(Stored data)
━━━━━━━━━━

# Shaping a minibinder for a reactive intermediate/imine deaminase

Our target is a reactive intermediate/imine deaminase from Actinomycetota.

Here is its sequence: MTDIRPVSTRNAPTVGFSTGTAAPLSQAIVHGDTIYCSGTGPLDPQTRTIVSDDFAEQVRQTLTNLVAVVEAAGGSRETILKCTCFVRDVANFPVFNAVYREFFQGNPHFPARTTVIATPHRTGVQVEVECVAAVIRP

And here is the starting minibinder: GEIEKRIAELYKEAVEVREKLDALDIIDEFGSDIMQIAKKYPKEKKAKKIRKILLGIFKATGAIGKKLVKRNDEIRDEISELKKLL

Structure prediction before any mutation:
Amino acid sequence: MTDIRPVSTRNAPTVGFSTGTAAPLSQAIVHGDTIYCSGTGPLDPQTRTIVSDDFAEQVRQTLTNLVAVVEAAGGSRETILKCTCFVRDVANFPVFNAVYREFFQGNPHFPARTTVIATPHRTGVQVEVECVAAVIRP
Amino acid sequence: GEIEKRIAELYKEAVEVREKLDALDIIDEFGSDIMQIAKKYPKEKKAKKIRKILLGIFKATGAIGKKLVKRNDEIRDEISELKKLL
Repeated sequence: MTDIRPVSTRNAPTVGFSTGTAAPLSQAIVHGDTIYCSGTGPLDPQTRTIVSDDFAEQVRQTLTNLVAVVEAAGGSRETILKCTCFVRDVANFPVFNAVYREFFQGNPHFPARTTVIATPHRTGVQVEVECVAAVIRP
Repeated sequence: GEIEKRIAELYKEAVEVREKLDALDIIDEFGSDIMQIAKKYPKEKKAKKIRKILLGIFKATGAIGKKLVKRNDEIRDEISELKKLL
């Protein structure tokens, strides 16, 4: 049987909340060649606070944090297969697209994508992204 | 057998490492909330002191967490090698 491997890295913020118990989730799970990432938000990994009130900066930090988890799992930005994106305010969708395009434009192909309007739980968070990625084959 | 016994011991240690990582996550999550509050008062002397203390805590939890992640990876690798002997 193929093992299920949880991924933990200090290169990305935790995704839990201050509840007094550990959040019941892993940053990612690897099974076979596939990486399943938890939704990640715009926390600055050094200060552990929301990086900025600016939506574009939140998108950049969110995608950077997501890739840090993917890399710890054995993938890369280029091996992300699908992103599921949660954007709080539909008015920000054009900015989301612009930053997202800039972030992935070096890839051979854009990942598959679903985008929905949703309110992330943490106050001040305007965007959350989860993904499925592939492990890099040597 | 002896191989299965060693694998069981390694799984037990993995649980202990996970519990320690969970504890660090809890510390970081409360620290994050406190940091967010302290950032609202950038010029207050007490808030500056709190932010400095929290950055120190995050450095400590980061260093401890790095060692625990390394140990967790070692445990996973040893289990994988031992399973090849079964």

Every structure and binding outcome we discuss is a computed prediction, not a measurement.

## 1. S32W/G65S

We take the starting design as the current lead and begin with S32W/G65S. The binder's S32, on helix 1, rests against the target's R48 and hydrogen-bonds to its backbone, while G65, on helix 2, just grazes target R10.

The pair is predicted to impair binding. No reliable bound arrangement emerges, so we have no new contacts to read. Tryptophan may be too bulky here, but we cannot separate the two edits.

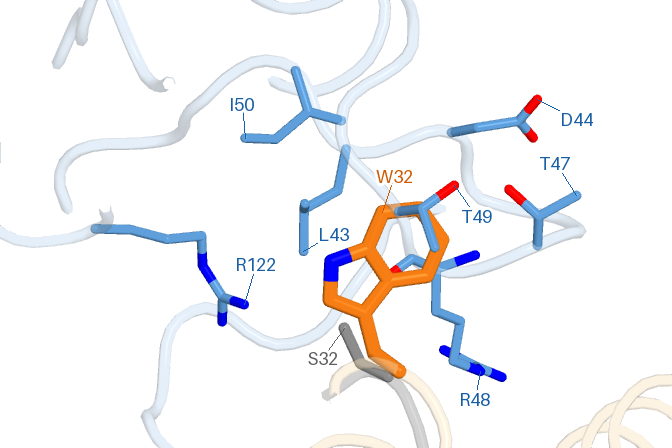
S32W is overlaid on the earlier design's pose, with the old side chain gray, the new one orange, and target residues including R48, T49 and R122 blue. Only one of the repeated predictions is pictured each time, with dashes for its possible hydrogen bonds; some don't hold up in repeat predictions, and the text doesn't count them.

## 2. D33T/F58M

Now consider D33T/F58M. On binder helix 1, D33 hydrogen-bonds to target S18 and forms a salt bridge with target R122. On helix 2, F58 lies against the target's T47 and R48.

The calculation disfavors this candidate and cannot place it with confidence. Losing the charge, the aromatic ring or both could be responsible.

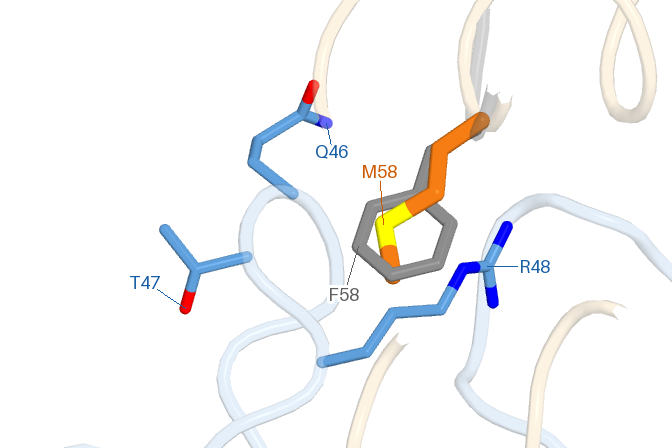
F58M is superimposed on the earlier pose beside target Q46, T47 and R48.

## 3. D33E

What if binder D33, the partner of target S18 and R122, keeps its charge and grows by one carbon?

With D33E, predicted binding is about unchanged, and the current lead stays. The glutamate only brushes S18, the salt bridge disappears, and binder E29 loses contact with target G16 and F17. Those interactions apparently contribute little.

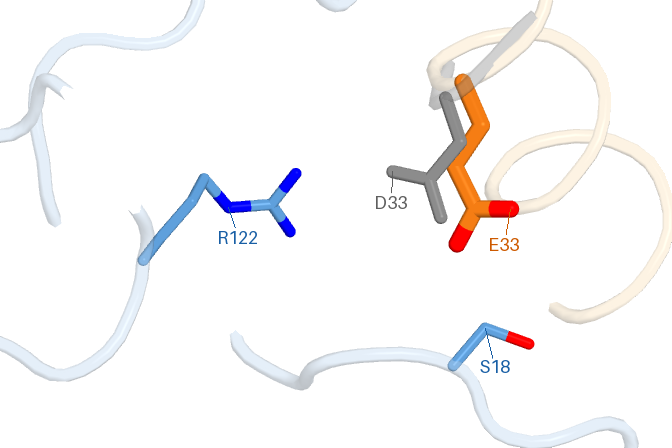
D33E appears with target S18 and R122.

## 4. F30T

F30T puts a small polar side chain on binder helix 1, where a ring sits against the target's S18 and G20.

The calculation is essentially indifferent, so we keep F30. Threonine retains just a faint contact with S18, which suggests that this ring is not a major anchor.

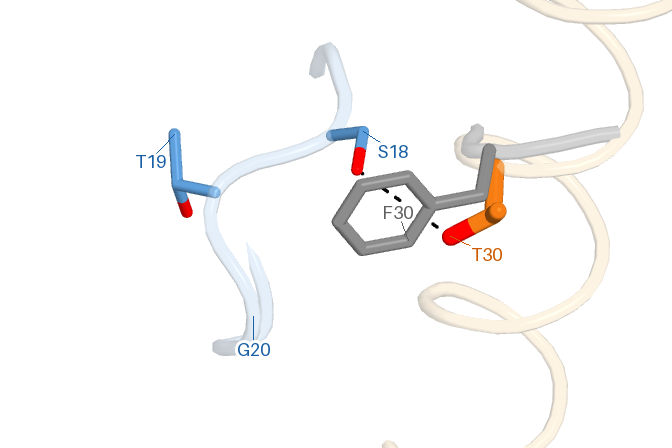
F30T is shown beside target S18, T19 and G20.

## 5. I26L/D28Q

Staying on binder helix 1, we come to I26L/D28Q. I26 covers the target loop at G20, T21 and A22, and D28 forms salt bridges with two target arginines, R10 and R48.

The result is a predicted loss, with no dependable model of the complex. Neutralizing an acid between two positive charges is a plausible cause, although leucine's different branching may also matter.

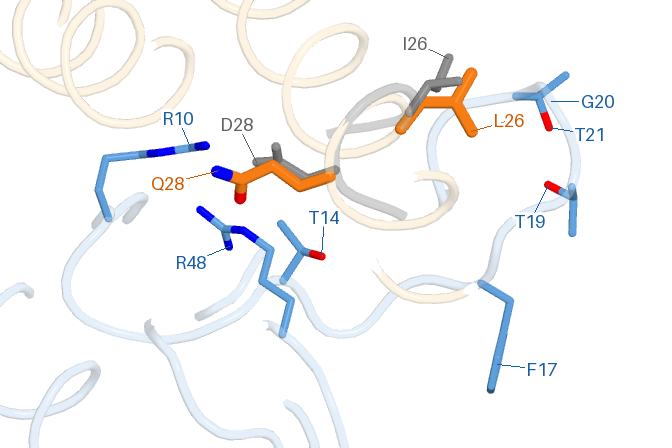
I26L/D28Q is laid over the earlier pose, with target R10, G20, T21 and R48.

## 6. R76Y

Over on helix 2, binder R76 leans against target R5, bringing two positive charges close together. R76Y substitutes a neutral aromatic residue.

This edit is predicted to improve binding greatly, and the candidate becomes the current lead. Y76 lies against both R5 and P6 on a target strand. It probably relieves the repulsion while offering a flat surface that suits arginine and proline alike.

━━━━━━━━━━

Problem:
Where does the word "positive" occur in the records? Return every line that holds it.

Reply to the exercise:
The result is a predicted loss, with no dependable model of the complex. Neutralizing an acid between two positive charges is a plausible cause, although leucine's different branching may also matter.
Over on helix 2, binder R76 leans against target R5, bringing two positive charges close together. R76Y substitutes a neutral aromatic residue.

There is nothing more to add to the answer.